Studies have demonstrated poor survival outcomes for patients with resected combined hepatocellular carcinoma-cholangiocarcinoma tumours (CHCC-CC). Our objectives are to report on our institutional experience regarding the clinico-pathological and prognostic features of CHCC-CC and to compare our results with published series. The clinico-pathological features and outcomes of 11 patients with CHCC-CC who had a complete surgical resection for primary liver cancer were reviewed. There were 8 male and 3 female patients. The overall median age was 61 years. Active hepatitis B and hepatitis C infections were present in 6 (54%) and 2 (18%) patients, respectively. Alcoholism was present in one case. Cirrhosis was present in 8 (72%) cases. There were no causative factors identified in 2 patients with non-cirrhotic livers. The median AFP value was 30.56 ng/ml. A single mass located in the right lobe and a single mass located in the left lobe of the liver was noted in 6 (54%) and 4 (36%) patients, respectively. Bilobar involvement was observed in one case. Major and minor resections were performed in 2 (18%) and 9 (81%) cases, respectively. The median tumour size was 3 cm. Tumours measuring >5 cm were identified in only 2 (18%) cases. The majority of the cases were classified as stage I (54%) and stage II (36%). Four patients died 11-50 months after the surgery. Postoperative tumour recurrences were observed in 5 (45.45%) patients within 4 years of surgical resection. The overall 1- and 3-year survival rates in this series were 80% and 69.3%. Our series demonstrated cases of CHCC-CC with more favourable pathological traits and survival outcomes compared with similar studies.

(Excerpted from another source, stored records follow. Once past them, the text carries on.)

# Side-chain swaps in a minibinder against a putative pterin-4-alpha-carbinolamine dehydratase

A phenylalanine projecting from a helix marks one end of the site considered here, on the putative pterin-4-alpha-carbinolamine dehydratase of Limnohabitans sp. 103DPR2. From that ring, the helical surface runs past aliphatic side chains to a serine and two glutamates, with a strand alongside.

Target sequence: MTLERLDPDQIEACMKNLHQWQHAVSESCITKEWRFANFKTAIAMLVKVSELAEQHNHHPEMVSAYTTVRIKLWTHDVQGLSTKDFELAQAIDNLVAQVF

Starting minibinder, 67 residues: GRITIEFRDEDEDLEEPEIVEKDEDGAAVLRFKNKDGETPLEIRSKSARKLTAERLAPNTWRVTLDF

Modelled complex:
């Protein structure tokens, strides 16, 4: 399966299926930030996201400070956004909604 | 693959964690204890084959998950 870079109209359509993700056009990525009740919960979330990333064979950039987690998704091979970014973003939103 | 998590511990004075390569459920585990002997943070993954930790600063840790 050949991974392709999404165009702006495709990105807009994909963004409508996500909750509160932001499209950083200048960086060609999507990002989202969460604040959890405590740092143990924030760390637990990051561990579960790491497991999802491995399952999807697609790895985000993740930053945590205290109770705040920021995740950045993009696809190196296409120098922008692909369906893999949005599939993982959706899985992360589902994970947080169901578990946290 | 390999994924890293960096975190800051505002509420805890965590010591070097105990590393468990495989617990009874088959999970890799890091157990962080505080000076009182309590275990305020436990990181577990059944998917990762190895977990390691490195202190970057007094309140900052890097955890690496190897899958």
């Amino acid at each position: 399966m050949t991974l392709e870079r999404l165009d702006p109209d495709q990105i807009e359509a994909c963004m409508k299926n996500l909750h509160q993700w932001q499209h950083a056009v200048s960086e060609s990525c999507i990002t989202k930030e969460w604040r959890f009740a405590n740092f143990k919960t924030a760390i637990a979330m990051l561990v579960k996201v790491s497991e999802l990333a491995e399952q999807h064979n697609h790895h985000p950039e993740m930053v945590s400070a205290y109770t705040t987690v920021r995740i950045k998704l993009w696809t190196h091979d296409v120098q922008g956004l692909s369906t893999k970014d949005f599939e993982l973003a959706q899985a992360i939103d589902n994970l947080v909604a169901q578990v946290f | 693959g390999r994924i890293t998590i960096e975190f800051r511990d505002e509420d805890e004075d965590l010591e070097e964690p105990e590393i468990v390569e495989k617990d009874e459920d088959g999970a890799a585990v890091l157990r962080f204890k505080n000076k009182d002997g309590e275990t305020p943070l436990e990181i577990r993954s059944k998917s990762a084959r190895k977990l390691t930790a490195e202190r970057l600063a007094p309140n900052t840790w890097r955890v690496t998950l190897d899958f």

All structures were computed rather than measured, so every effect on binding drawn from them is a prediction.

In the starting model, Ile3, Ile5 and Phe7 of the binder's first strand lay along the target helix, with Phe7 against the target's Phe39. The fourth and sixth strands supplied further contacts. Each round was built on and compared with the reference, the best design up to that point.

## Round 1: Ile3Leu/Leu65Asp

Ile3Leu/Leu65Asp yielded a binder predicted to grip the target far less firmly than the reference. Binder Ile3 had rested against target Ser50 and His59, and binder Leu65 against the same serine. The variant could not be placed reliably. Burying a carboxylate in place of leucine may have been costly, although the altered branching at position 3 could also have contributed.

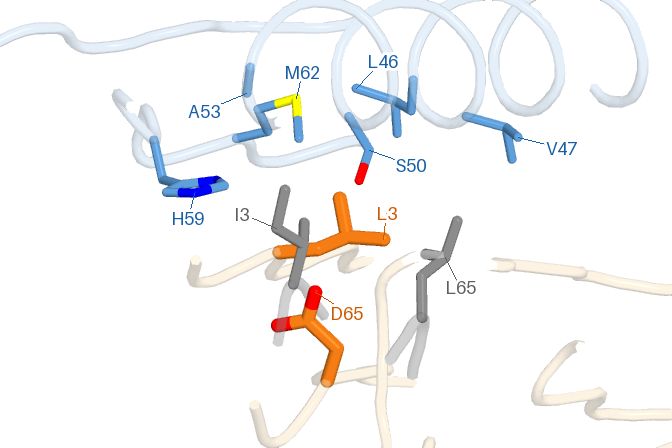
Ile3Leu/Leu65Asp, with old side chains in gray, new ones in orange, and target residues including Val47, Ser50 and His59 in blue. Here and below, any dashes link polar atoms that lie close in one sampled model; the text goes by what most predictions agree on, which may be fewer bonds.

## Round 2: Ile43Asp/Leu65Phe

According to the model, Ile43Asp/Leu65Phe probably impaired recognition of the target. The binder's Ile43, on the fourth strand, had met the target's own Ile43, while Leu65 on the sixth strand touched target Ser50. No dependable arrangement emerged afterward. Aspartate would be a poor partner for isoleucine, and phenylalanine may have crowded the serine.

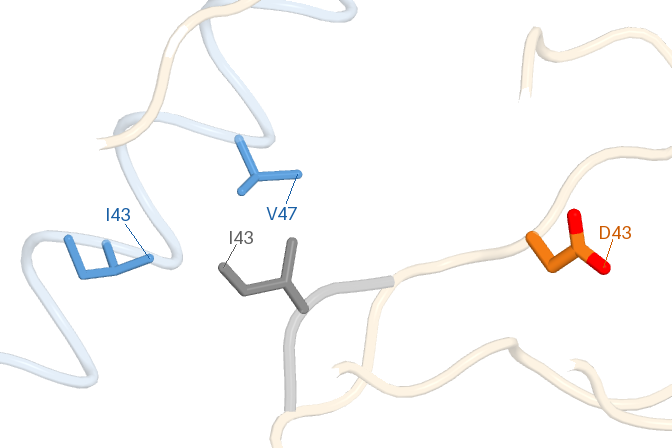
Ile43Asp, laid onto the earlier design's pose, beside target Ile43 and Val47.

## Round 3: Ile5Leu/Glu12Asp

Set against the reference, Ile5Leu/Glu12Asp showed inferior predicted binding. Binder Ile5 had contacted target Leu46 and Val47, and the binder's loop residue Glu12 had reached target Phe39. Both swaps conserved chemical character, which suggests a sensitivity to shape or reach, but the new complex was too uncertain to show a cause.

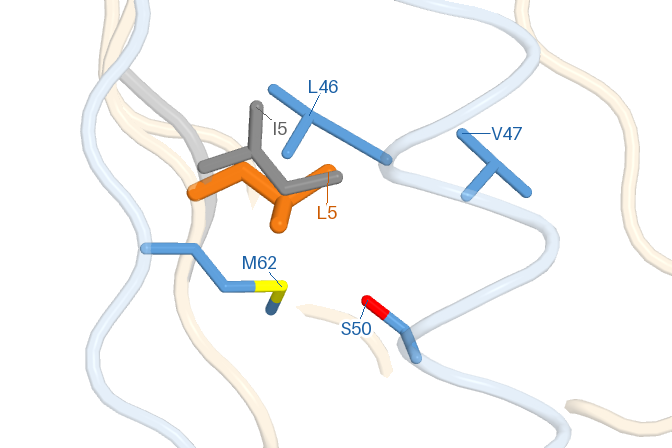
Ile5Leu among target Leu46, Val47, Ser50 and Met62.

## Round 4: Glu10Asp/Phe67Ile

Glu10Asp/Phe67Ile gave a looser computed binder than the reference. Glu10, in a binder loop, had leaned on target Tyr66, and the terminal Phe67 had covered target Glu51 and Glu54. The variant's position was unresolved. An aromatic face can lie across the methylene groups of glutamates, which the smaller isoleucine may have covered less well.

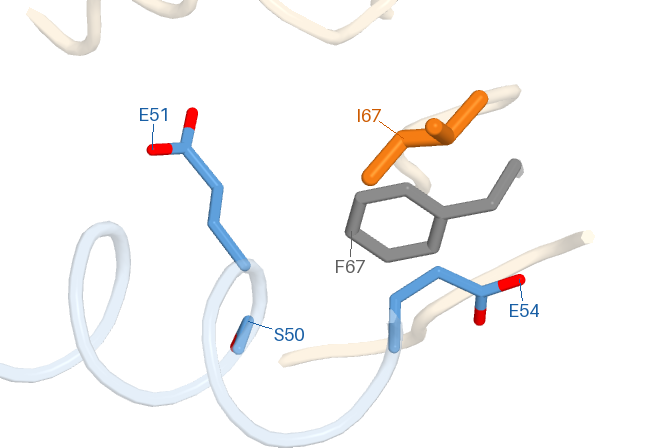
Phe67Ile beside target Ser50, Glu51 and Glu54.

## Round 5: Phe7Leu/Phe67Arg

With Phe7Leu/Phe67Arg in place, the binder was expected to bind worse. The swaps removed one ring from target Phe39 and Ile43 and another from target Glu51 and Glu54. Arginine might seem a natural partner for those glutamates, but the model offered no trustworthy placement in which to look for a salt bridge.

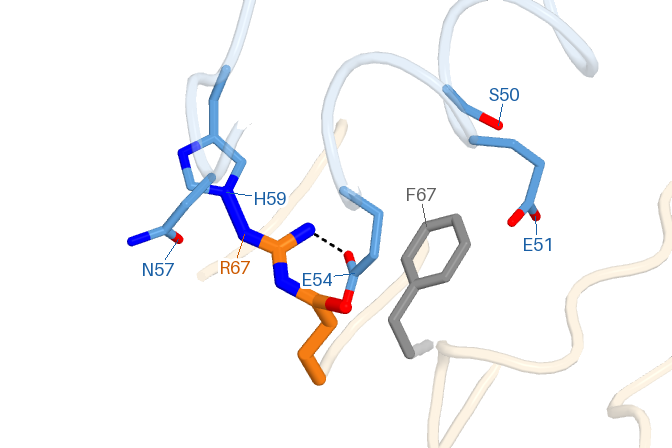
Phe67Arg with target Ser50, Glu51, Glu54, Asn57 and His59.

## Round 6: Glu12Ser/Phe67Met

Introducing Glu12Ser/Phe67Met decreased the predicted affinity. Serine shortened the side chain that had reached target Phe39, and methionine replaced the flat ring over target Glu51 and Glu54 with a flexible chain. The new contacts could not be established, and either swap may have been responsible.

研究表明,接受肝切除联合肝细胞癌-胆管细胞癌(CHCC-CC)肿瘤治疗的患者生存结果较差。我们的目标是报告我们机构在 CHCC-CC 的临床病理和预后特征方面的经验,并将我们的结果与已发表的系列进行比较。回顾了 11 例接受原发性肝癌完全手术切除的 CHCC-CC 患者的临床病理特征和结果。8 例为男性,3 例为女性。患者的总体中位年龄为 61 岁。6 例(54%)患者存在乙型和丙型肝炎病毒的活动性感染,2 例(18%)患者存在丙型肝炎病毒感染。1 例患者有酒精中毒史。8 例(72%)患者存在肝硬化。2 例非肝硬化患者未发现病因。中位 AFP 值为 30.56ng/ml。6 例(54%)患者的肿瘤位于右叶,4 例(36%)患者的肿瘤位于左叶,1 例患者的肿瘤累及两叶。2 例(18%)患者接受了大切除术,9 例(81%)患者接受了小切除术。肿瘤的中位大小为 3cm。仅 2 例(18%)患者的肿瘤大小>5cm。大多数病例被分为 I 期(54%)和 II 期(36%)。4 例患者在手术后 11-50 个月死亡。术后肿瘤复发发生在 5 例(45.45%)患者中,发生在手术切除后 4 年内。在本系列中,患者的 1 年和 3 年总生存率分别为 80%和 69.3%。与类似研究相比,我们的系列研究显示 CHCC-CC 病例具有更有利的病理特征和生存结果。